Privatizing the sex offender registry puts you and your children at risk
Cincinnati Crime Examiner
Privatization is the latest craze in government. In recent years, a number of government services have been targeted for privatization, including social security, medicare, and prisons. Privatization has many negative connotations associated with the practice, and as a result, controversy and opposition is not in short supply.
In recent months, the Louisiana-based "Watch Systems/ Offender Watch" business is privatizing the sex offender registry. Hundreds of Sheriff's offices and a handful of states have switched over to Offender Watch.
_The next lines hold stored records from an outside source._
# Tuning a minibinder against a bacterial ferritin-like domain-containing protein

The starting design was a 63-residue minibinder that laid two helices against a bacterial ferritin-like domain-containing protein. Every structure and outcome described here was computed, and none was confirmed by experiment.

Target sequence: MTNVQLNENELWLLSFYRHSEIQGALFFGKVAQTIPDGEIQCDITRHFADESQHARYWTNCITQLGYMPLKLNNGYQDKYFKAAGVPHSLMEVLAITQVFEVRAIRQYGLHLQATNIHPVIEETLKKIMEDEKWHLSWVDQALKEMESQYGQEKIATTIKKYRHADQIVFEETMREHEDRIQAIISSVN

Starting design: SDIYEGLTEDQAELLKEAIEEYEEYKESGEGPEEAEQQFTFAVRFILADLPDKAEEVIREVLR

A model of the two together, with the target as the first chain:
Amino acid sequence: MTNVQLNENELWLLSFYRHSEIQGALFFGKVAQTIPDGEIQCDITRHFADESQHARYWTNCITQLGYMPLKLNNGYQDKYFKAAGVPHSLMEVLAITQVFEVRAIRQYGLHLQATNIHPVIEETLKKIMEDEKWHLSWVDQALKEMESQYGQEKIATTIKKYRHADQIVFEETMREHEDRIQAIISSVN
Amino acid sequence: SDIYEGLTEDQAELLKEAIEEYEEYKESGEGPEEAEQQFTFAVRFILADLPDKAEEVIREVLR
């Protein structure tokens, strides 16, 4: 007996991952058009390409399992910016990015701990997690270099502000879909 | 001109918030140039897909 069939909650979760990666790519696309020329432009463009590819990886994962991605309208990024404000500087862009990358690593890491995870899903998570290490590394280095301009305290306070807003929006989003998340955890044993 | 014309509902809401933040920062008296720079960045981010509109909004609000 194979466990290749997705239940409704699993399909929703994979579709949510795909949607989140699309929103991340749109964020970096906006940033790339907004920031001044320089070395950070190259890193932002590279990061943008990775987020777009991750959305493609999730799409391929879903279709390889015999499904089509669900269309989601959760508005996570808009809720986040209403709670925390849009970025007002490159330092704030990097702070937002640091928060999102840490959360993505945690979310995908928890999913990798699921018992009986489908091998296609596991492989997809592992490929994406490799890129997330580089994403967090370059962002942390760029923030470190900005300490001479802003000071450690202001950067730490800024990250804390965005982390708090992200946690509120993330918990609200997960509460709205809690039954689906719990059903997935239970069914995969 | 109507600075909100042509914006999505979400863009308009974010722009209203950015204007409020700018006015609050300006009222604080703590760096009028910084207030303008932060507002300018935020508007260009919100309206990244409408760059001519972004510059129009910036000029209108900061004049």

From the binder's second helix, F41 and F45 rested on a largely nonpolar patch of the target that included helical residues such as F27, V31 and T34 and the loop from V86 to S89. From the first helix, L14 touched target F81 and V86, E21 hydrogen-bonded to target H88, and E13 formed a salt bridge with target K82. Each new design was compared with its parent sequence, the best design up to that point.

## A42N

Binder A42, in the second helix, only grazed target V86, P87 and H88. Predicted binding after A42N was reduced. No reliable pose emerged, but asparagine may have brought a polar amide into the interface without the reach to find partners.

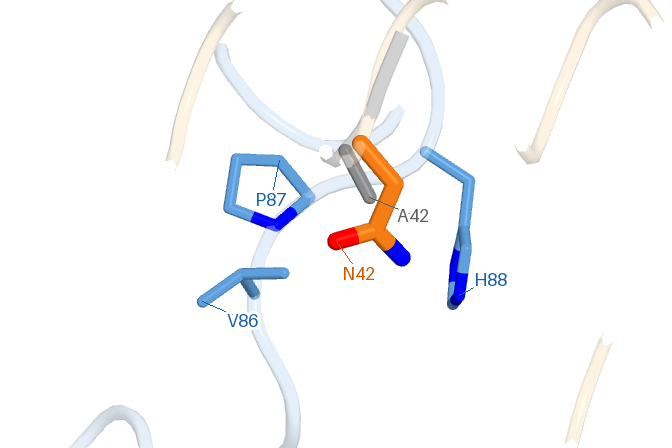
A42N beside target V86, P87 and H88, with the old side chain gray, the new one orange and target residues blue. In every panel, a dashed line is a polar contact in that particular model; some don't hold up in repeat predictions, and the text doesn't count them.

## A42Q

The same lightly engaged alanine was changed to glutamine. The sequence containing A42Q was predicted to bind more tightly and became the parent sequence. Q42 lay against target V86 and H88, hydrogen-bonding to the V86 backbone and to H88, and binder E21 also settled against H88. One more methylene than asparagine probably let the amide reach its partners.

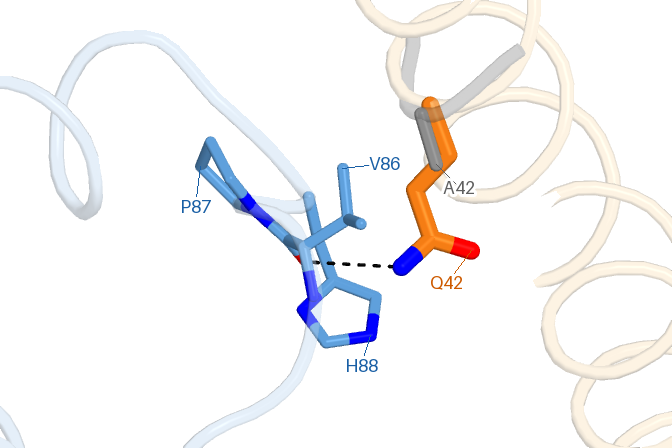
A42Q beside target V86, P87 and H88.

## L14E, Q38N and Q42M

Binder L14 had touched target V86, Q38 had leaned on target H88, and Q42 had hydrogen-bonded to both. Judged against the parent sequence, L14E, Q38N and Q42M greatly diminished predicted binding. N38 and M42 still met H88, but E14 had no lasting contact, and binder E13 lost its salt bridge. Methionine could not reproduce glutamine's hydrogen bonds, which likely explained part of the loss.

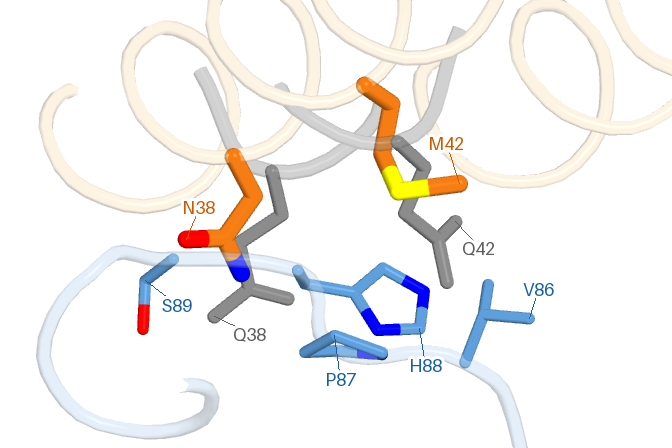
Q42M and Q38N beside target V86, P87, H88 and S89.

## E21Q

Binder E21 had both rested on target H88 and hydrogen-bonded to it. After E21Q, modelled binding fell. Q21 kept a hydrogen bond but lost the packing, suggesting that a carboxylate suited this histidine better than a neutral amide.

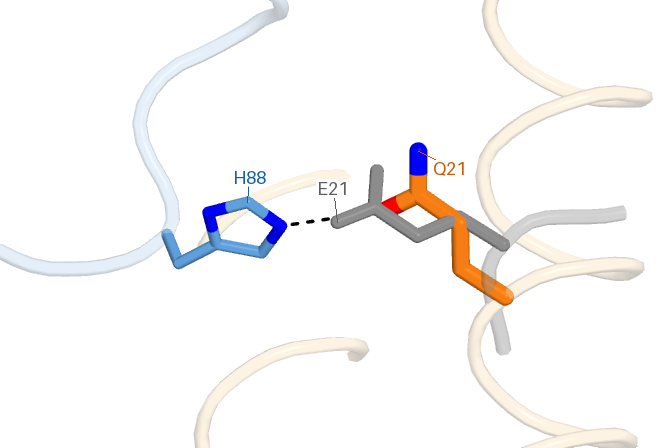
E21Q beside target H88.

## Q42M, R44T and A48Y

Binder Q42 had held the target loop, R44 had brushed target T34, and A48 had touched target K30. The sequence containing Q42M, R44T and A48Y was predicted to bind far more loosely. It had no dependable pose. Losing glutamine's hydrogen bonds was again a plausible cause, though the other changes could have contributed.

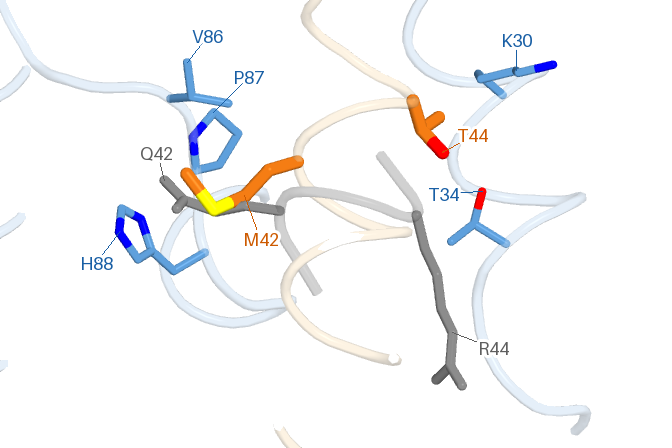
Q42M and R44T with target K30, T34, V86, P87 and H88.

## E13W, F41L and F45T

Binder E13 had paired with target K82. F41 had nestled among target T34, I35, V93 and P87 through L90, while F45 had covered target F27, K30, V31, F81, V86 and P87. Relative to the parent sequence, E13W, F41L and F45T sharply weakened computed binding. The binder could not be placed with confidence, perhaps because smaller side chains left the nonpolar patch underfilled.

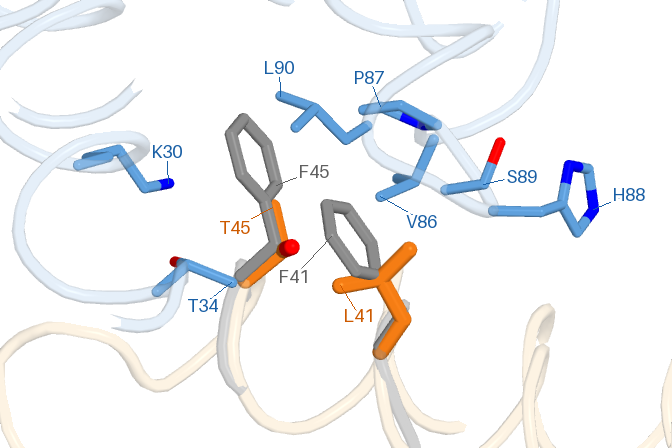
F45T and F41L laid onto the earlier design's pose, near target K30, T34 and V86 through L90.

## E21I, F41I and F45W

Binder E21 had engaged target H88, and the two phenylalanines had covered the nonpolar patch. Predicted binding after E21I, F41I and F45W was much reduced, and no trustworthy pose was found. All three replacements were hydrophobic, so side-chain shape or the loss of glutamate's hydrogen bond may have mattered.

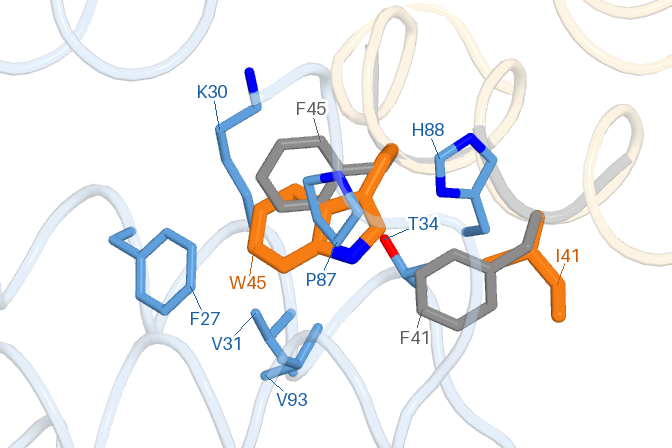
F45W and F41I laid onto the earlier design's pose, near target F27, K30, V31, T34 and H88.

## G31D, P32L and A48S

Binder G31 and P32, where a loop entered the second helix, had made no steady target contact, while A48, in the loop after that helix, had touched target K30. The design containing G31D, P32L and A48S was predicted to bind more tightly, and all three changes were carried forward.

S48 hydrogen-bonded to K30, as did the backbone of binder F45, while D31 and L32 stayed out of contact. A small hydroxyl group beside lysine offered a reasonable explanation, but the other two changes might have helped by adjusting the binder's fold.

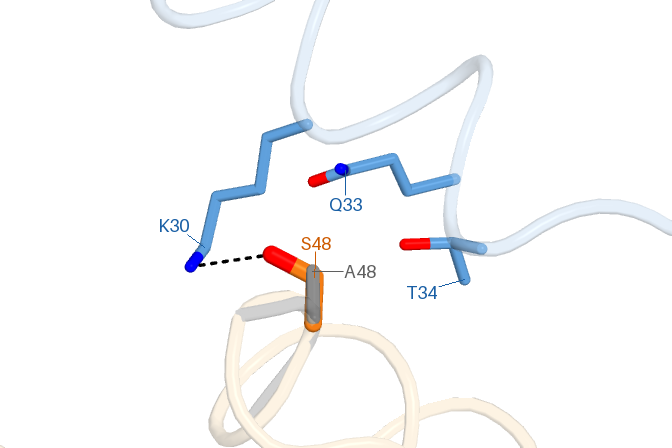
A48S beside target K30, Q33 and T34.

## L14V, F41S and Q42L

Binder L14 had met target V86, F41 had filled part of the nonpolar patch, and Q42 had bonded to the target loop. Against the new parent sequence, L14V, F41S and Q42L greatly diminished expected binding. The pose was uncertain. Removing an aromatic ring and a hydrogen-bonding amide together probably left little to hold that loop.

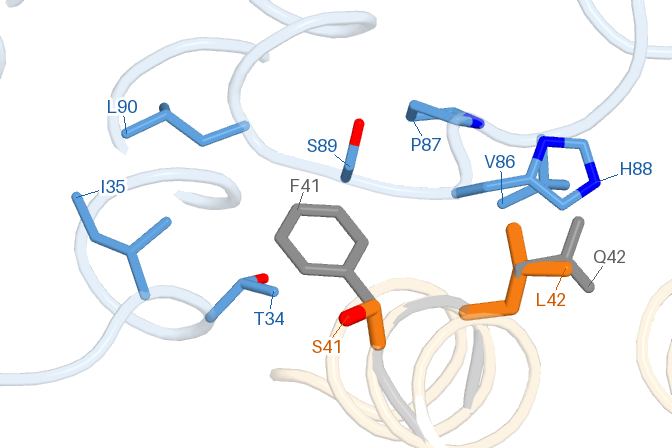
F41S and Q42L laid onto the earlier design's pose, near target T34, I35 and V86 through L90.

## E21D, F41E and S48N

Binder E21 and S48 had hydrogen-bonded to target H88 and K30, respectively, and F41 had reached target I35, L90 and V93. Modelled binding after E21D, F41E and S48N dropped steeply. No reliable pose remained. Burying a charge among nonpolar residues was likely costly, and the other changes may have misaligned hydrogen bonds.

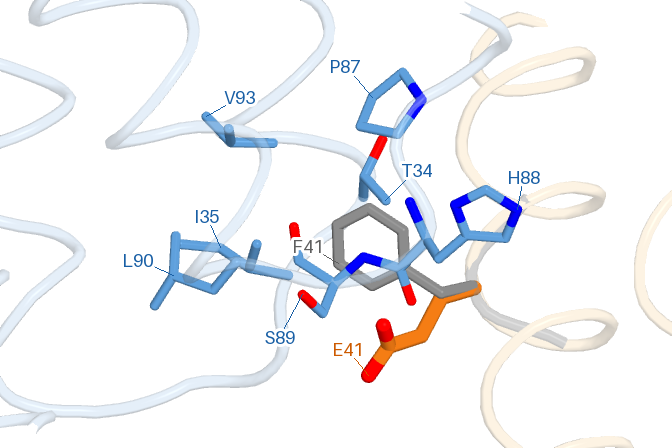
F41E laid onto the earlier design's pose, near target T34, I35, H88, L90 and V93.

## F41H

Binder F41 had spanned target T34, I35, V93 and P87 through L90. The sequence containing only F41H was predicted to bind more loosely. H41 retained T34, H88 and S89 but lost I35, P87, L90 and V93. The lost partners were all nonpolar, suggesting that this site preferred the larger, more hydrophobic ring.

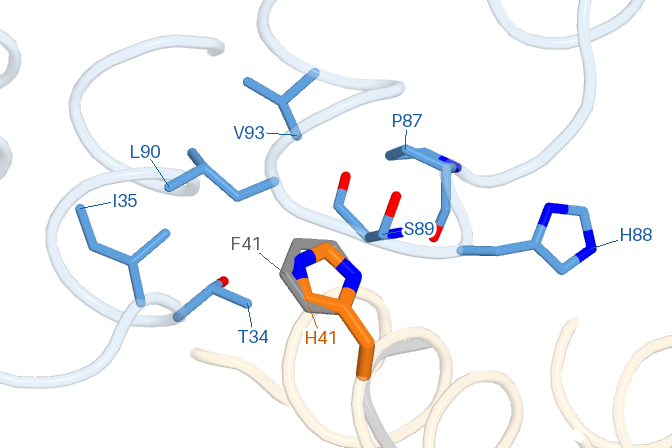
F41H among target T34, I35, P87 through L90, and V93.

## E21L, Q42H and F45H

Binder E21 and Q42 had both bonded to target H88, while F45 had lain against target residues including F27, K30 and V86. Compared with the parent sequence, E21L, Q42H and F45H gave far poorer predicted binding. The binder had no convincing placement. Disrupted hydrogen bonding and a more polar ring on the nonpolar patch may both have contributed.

The motivation for privatization is simple-- money. Supposedly, contracting business to the public sector saves a few taxpayer dollars.
Is the state of Ohio really saving money by turning over the operation of sex offender data to a private business? I have my doubts. In 2007, when Ohio was debating the passage of the Adam Walsh Act, the legislative fiscal notes indicated the change of the current internet registry (then known as eSORN) would cost $475,000 in one time expenses and $85,000 per year in maintenance. By contrast, under the state of Ohio's current contract with Watch Systems, the state is shelling out $399,000 per year.
In addition, Offender Watch has caused many problems in its short history. In November 2011, 10tv of Columbus reported that hundreds of people were "mistakenly" added to the public registry by Watch Systems:
The state had been working to switch the entire registry operation over to a Louisiana company called Watch Systems.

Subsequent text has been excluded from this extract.